Speakers
Description
Charged particle tracking is important in high-energy particle physics. For CERN Large Hadron Collider (LHC), tracking algorithms are used to identify the trajectories of charged particles created in the collisions. The existing tracking algorithms are typically based on the combinatorial Kalman filter where the complexity increases quadratically with the number of hits. The poor scalability issue will be exacerbated when the beam intensities are expected to increase dramatically. Therefore, new tracking algorithms based on Graph Neural Networks (GNNs) are introduced to enhance the scalability of particle tracking tasks. These GNN algorithms are implemented on Field Programmable Gate Arrays (FPGAs) to meet the strict latency requirement of fast particle tracking. However, the previous design on Xilinx Virtex UltraScale+ VU9P FPGA can only accommodate a small GNN (28 nodes / 56 edges) due to the significant resource requirement of complex graph processing patterns. A collision event (660 nodes / 1320 edges) needs to be partitioned into smaller sub-graphs to fit the GNN processing to VU9P FPGA. Dividing a collision event into smaller sub-graphs could cause a higher possibility of missing important trajectories between sub-graphs.

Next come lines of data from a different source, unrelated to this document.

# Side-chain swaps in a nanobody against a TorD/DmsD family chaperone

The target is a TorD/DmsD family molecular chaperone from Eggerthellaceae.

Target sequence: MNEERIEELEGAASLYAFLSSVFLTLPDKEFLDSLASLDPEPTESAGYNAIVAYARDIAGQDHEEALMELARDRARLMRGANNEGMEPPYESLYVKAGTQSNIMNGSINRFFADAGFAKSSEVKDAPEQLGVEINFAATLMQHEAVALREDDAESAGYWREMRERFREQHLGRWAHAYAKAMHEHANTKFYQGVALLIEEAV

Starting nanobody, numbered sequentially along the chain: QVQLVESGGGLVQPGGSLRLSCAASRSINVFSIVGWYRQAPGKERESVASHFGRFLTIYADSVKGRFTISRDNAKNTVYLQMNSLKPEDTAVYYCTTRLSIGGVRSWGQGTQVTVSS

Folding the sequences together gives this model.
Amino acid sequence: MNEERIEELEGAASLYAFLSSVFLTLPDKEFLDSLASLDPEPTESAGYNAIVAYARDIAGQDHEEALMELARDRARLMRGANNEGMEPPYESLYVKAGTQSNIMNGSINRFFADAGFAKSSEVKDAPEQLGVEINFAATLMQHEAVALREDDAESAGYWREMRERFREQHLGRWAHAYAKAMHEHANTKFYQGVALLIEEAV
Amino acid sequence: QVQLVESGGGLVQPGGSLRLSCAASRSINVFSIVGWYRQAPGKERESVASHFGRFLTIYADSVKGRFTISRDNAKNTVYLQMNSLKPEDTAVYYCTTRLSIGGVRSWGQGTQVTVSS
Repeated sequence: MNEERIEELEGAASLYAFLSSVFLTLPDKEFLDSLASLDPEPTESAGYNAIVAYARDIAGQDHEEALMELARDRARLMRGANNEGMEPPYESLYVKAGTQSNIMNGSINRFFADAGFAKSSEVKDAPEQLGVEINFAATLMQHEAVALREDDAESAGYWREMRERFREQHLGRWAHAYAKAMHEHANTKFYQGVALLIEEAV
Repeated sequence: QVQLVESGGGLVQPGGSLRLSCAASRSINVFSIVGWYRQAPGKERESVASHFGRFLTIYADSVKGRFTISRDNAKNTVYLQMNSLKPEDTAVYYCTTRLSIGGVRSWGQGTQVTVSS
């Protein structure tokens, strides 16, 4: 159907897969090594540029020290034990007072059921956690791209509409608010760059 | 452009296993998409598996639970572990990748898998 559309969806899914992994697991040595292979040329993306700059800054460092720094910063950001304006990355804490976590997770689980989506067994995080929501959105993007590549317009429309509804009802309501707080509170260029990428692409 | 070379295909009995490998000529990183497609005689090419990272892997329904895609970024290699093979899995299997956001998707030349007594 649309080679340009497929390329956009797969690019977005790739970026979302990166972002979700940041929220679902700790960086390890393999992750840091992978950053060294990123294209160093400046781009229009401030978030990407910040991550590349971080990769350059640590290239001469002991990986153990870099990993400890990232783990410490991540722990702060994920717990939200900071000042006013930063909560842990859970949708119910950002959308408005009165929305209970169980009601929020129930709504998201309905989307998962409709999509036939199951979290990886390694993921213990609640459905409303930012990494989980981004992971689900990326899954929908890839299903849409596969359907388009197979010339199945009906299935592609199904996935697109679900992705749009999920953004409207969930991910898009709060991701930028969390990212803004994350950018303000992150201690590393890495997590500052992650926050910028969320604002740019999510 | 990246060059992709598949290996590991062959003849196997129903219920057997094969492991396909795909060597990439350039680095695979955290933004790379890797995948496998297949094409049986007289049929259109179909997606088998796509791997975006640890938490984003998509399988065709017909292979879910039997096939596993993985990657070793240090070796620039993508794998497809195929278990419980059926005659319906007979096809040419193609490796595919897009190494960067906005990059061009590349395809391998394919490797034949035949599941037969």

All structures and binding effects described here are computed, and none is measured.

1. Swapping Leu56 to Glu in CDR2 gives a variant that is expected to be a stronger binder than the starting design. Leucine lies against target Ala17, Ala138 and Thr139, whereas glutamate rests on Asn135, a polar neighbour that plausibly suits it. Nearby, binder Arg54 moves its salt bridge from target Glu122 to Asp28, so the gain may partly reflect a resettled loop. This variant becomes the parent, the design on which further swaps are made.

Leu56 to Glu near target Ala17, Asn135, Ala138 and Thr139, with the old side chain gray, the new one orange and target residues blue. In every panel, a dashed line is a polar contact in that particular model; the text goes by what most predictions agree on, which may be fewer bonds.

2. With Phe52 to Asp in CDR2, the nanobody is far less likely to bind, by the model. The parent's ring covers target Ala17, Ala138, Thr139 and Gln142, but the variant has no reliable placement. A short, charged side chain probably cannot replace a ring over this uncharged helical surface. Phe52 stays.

In this work, we introduce a resource efficient and low latency architecture to accelerate large GNN processing on FPGA. This design leverages the GNN processing patterns and trajectory data properties to significantly improve the parallelism and computation throughput. We propose a highly parallel architecture with configurable parameters for users to adjust latency, resource utilization, and parallelism. A customized data allocation is used to address the irregular processing patterns and attain high processing parallelism. We further exploit the properties of trajectories between inner and outer detector layers, and reduce the unnecessary dependencies and edges in the graph.
The design is synthesized using hls4ml and implemented on Xilinx Virtex UltraScale+ VU9P FPGA. The proposed design can support a graph of size 660 nodes and 1560 edges with Initialization Interval of 200 ns.